What the task requires: Among the lines of the records, please find those that contain the word "Suppose" and copy them.

--- START ---

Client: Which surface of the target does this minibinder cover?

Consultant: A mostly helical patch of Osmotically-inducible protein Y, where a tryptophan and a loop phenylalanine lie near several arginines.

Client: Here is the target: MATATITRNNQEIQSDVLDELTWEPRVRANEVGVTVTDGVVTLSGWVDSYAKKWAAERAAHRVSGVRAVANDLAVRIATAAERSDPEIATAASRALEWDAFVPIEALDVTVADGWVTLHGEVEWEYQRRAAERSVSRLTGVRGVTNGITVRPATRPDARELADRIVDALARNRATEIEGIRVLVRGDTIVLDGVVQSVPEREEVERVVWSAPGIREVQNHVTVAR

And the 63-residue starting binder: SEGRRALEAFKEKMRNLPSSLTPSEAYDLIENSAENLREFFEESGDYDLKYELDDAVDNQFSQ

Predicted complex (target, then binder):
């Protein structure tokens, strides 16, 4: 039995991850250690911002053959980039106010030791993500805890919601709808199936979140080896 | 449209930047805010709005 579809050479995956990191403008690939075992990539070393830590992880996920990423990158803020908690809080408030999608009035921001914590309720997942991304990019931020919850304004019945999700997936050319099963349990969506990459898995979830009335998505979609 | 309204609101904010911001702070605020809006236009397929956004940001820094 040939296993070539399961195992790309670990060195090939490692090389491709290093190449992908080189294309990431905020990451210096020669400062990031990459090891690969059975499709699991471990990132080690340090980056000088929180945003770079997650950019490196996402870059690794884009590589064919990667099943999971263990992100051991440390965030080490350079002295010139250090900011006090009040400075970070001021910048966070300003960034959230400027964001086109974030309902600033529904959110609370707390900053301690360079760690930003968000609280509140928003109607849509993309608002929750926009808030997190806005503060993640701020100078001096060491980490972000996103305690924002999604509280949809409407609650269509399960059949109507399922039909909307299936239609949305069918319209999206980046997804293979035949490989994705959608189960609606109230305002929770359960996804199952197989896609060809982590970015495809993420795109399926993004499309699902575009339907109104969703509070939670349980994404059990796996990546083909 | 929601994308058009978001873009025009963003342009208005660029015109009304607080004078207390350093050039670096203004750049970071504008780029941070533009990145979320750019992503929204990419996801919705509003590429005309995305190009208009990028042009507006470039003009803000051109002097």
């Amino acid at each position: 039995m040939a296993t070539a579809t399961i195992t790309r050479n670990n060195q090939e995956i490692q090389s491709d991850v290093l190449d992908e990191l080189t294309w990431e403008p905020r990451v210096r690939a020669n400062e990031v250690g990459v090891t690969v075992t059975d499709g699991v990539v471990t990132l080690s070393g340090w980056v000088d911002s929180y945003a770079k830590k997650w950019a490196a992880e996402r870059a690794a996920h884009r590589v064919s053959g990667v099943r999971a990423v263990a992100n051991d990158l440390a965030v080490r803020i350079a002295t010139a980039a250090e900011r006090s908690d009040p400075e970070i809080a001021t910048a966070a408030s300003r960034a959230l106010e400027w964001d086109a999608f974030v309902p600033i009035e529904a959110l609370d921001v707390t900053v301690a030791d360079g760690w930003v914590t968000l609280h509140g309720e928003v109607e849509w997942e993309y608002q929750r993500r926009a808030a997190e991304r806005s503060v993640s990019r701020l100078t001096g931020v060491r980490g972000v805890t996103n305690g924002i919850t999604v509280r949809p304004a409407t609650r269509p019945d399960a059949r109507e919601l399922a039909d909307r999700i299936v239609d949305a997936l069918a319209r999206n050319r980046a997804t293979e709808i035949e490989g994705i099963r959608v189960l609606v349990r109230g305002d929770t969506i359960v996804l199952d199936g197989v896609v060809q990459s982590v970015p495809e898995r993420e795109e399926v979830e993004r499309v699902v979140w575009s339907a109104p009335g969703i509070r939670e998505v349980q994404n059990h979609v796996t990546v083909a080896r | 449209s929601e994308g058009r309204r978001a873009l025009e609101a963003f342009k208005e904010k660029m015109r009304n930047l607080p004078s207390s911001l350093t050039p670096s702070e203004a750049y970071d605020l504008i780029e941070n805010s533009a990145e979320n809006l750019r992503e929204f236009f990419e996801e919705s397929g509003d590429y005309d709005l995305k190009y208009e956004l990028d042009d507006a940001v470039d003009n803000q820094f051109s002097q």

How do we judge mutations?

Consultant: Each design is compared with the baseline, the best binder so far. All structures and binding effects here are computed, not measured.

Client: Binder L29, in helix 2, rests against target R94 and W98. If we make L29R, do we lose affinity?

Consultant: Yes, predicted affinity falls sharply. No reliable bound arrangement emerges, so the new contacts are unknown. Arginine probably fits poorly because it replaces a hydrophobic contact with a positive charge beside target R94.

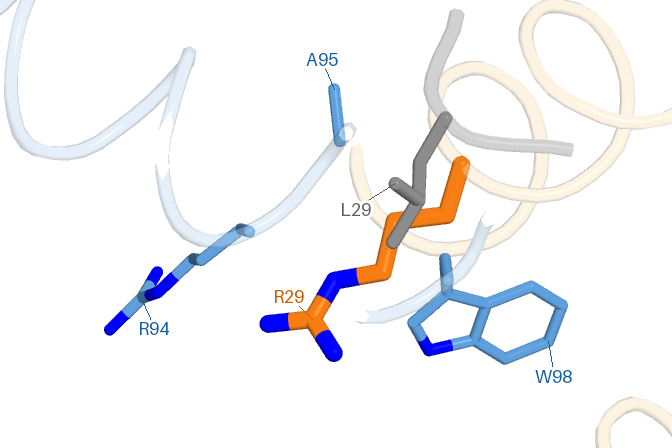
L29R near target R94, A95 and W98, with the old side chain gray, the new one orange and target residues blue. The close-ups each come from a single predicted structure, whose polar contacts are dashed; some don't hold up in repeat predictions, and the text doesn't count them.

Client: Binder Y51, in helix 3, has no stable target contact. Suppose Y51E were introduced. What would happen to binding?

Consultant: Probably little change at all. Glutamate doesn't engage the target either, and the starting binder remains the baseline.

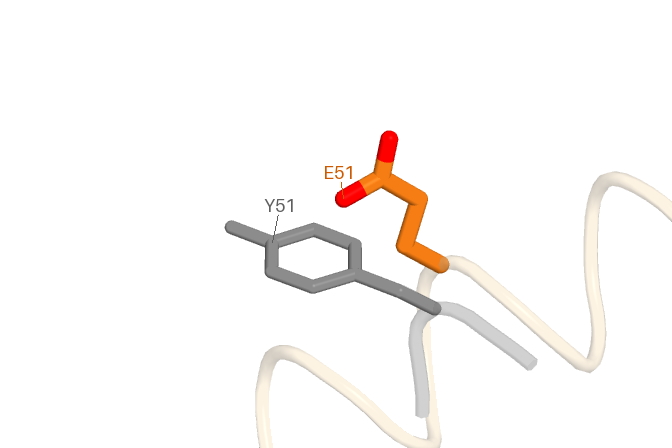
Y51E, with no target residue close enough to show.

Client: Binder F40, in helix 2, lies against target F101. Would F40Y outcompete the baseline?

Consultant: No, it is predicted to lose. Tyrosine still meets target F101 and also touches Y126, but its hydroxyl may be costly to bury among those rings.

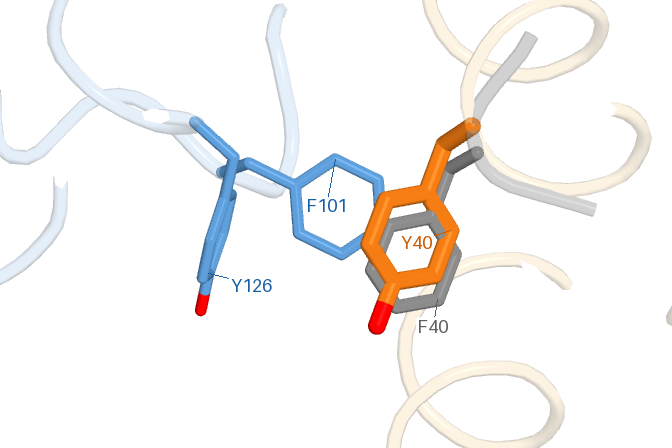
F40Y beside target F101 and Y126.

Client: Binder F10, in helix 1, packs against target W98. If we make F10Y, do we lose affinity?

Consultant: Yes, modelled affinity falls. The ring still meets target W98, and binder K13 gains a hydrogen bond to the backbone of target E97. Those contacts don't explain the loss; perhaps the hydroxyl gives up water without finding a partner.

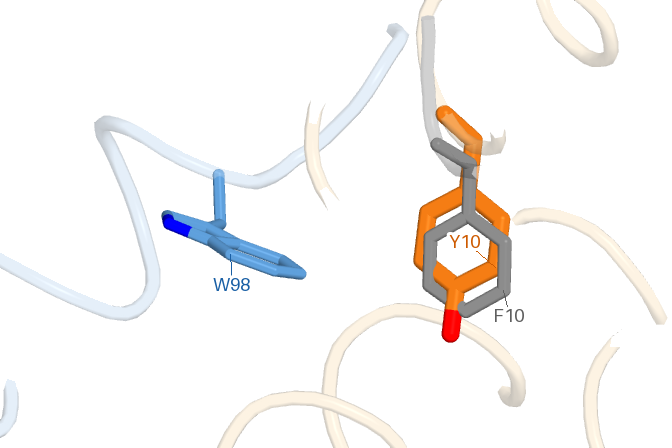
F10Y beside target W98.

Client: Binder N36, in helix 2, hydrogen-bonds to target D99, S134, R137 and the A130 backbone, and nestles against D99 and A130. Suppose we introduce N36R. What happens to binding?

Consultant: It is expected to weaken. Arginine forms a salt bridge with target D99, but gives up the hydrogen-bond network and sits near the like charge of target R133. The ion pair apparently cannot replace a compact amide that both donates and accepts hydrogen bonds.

--- END ---

Answer to the exercise:
Client: Binder Y51, in helix 3, has no stable target contact. Suppose Y51E were introduced. What would happen to binding?
Client: Binder N36, in helix 2, hydrogen-bonds to target D99, S134, R137 and the A130 backbone, and nestles against D99 and A130. Suppose we introduce N36R. What happens to binding?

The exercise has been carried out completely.